Effective Runtime Resource Management Using Linux Control Groups with the BarbequeRTRM Framework

Abstract

The extremely high technology process reached by silicon manufacturing (smaller than 32nm) has led to production of computational platforms and SoC, featuring a considerable amount of resources. Whereas from one side such multi- and many-core platforms show growing performance capabilities, from the other side they are more and more affected by power, thermal, and reliability issues. Moreover, the increased computational capabilities allows congested usage scenarios with workloads subject to mixed and time-varying requirements. Effective usage of the resources should take into account both the application requirements and resources availability, with an arbiter, namely a resource manager in charge to solve the resource contention among demanding applications. Current operating systems (OS) have only a limited knowledge about application-specific behaviors and their time-varying requirements. Dedicated system interfaces to collect such inputs and forward them to the OS (e.g., its scheduler) are thus an interesting research area that aims at integrating the OS with an ad hoc resource manager. Such a component can exploit efficient low-level OS interfaces and mechanisms to extend its capabilities of controlling tasks and system resources.

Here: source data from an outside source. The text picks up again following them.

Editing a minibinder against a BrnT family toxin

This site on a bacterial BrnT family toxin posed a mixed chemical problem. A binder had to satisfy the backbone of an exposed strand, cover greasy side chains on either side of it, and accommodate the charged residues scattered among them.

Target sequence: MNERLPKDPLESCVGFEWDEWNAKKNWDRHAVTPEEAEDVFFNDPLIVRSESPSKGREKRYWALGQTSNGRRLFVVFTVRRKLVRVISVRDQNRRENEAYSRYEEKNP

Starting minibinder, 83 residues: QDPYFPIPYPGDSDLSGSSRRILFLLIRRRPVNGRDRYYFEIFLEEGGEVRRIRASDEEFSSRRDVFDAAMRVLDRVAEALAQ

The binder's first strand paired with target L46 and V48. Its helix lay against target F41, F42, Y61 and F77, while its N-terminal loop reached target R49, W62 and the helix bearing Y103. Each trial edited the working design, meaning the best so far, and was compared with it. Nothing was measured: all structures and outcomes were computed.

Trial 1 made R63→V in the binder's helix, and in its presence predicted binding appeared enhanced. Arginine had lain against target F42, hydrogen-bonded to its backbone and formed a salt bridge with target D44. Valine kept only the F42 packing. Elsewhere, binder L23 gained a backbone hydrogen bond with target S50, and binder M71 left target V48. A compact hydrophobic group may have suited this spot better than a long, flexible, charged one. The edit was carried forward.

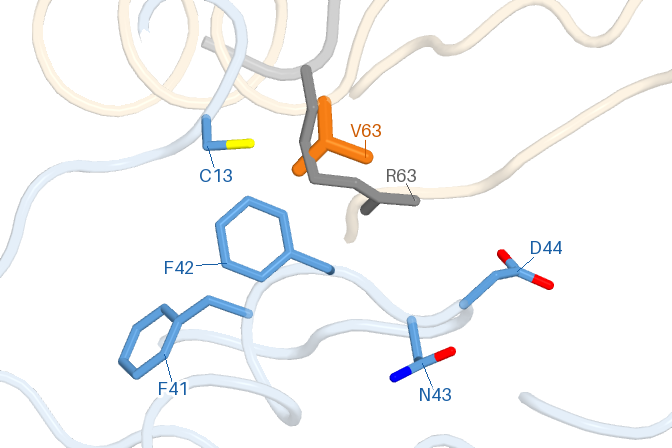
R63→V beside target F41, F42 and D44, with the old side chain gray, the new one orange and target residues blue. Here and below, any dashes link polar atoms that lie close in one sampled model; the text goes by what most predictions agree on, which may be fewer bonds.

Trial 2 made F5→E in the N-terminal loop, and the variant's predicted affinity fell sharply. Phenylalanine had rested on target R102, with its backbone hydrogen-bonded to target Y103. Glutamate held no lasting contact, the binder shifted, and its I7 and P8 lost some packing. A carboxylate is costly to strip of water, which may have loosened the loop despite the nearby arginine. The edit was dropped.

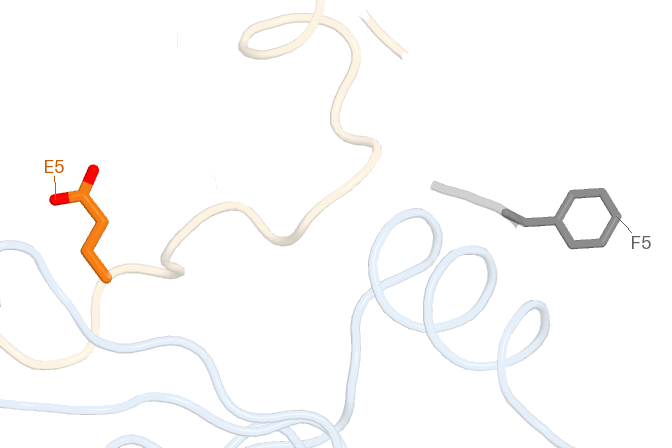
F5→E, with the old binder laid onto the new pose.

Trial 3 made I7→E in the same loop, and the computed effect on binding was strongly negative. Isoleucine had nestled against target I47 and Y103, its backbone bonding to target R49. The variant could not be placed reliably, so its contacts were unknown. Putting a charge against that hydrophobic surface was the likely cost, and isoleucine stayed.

Because of the specific tasks and timings of a resource manager, this component can be easily and effectively developed as a user-space extension lying in between the OS and the controlled application. This article, which focuses on multicore Linux systems, shows a portable solution to enforce runtime resource management decisions based on the standard control groups framework. A burst and a mixed workload analysis, performed on a multicore-based NUMA platform, have reported some promising results both in terms of performance and power saving.